I am not a cryptographer but it is an area I have studied a little. It’s a great topic to introduce to my first and second year programming students. Some of them really perk up when we start talking about it. Invariably, someone will ask if I can show them how to “crack” protected software. I always tell them that, although I have the knowledge, it would not be ethical. Some of them give me strange looks at this point.

I usually introduce a basic substitution scheme first, pretty much what the NOVA piece explains. I tend to approach this from the ASCII code angle rather than from the idea of arbitrary abstract symbols in order to get into some code fairly quick. So, we’ll enter a string to be encoded and then add one to each character. Thus, an “a” turns into a “b”, a “b” turns into a “c” and so on. For example, suppose we start with the string “cat”. A simple +1 substitution would yield “dbu” (i.e., add one to the numeric value of each letter to get the replacement letter). We then move on to any arbitrary shift. This is all well and good but it is clearly limited. From here I like to introduce the concept of a look-up table to make arbitrary swaps instead of a simple offset. This also offers the opportunity to examine the efficiency of using a look-up table instead of the neophyte’s “very, very long set of if-else clauses”, both in terms of code size and execution speed. In the simple look-up table, to get the substitution for “c”, you’d go to the third item in the table because “c” is the third letter in your alphabet. That table entry could be any letter in your alphabet. The only thing to remember is that the mapping must be distinct one to one. That is, two different characters cannot map to the same encoded symbol because when you went to decode it, you wouldn’t know which of the two it came from. Thus, each source character will result in a single corresponding and distinct encoded character. The look-up table is the same size as the original alphabet, it’s just that its ordering is jumbled.
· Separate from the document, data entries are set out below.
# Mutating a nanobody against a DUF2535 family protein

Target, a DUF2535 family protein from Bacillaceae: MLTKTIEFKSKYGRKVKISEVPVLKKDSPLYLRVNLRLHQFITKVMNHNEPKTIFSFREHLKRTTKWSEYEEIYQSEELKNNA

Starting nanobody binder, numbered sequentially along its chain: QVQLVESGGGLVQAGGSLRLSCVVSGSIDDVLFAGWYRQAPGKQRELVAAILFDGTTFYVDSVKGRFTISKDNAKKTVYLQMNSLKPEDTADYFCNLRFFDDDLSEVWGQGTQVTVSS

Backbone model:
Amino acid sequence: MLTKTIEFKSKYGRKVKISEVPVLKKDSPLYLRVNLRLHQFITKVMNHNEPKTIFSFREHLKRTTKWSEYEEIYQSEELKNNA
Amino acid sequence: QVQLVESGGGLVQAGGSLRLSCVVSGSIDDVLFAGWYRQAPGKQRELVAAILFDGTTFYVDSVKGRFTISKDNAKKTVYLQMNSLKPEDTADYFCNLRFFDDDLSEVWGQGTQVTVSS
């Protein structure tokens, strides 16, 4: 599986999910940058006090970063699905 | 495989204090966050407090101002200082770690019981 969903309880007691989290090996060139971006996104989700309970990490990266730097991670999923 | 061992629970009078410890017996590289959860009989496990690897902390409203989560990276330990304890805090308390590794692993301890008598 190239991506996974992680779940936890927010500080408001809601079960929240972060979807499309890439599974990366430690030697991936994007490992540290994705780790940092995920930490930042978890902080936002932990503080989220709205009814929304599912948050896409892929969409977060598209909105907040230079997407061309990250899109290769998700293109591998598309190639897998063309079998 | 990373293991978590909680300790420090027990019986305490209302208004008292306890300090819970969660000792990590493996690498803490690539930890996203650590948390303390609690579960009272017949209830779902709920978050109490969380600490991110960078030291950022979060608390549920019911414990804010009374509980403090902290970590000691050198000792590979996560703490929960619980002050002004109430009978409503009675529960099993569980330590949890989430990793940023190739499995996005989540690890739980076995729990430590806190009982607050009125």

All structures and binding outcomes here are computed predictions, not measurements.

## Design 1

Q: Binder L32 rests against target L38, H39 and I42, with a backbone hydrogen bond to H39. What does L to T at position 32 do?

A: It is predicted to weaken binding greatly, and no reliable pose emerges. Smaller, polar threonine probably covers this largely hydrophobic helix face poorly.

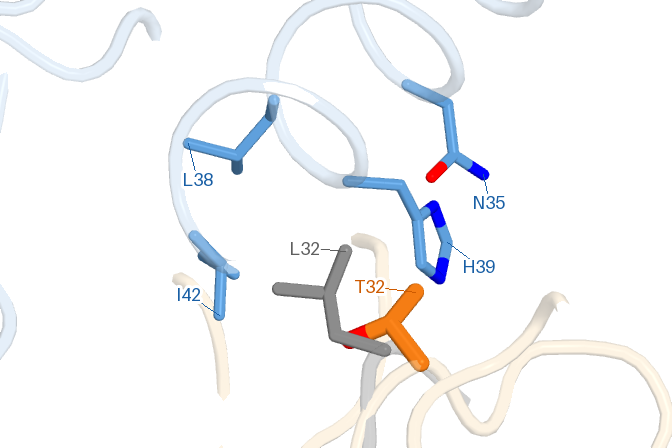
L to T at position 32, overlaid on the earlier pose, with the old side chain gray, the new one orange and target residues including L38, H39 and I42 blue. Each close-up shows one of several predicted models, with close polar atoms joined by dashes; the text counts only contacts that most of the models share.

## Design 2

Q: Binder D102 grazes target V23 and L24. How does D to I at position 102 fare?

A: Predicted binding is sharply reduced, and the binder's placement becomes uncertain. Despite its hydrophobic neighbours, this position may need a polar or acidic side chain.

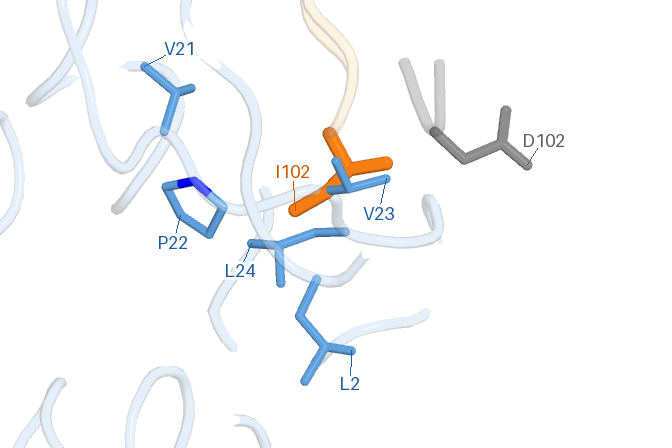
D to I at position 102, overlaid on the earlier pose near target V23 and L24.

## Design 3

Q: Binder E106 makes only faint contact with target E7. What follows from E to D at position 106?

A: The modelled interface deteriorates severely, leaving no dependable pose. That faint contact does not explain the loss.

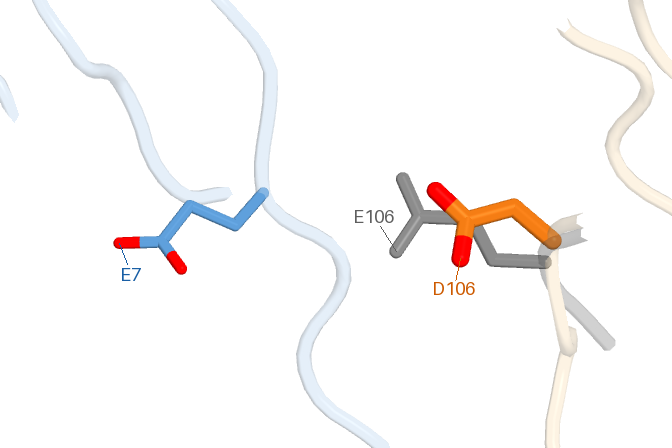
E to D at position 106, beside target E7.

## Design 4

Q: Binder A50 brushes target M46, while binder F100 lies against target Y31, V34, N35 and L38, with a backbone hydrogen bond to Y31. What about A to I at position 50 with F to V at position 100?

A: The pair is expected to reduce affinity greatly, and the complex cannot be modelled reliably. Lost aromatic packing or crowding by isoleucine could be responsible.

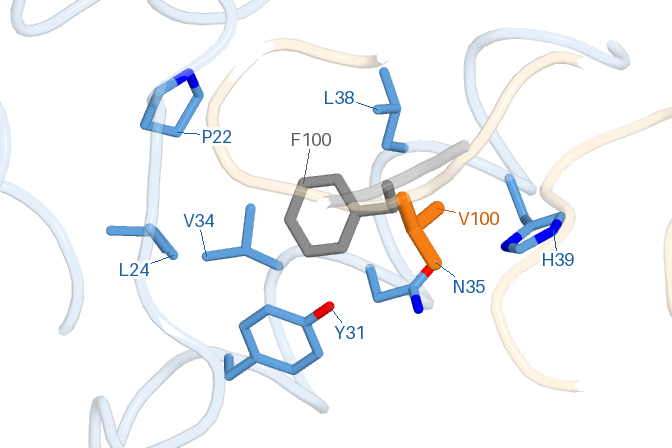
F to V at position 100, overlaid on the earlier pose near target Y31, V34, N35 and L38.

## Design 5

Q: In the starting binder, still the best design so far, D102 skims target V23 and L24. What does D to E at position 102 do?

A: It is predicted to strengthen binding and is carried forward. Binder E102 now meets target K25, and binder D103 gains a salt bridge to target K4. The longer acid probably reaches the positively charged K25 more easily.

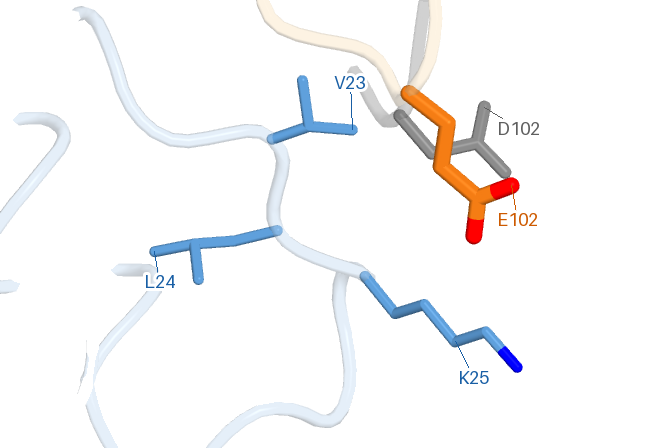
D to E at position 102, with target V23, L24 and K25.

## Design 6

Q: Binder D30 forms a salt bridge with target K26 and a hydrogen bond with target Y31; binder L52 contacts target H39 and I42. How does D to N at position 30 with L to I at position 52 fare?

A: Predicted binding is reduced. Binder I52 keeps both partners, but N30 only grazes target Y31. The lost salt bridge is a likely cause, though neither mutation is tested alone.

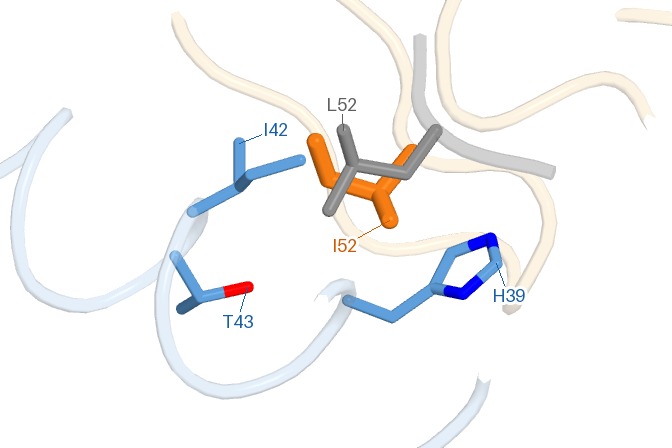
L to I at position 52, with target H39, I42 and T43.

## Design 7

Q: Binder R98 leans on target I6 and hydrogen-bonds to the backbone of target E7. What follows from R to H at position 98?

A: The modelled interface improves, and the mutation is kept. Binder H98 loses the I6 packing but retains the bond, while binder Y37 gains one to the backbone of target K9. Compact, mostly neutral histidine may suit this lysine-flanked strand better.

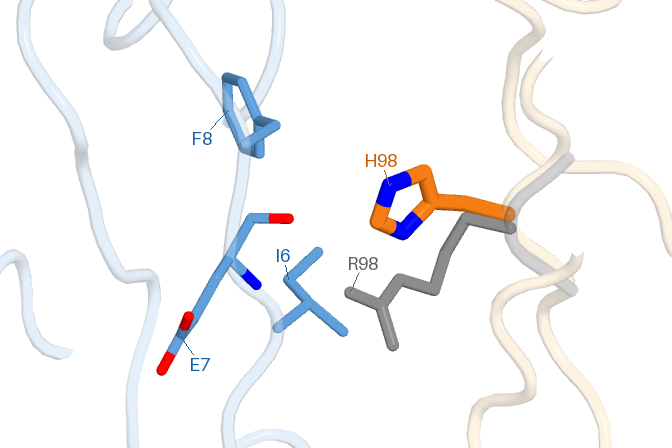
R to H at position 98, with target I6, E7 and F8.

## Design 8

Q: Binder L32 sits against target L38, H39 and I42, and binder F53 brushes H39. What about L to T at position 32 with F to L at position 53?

One of the weaknesses of a simple substitution is that it won’t hide symbol frequency; that is, the tendency of some symbols to be used more than others. Anyone who has ever played Scrabble knows that there’s a good reason why “j” and “q” have higher point values than “e” or “a”. I usually end the section showing how you can create a variable substitution to help hide this. For example, the position of the letter can be used as the index into a table of offsets. Note that the table doesn’t include the replacement symbols, just the numeric value used to compute the new symbol. This idea is a little more challenging. Using the “cat” example, to encode the “c”, we go to the third entry in our table. There, we do not find a replacement symbol, but rather, a number. We will use this number as an offset. So, if that number is 4, our “c” turns into “g” (four characters past “c”). Note that the table entries may be randomly placed; they do not have to follow some sort of pattern. When we decode, that “g” will be in the third position, so the table tells us the original offset was four. “g” minus four yields the original “c”. This technique helps to hide the symbol frequency problem because you no longer have a one to one correspondence between original and encoded symbols. Rather, the encoding is a function of both the original character and its position in the string.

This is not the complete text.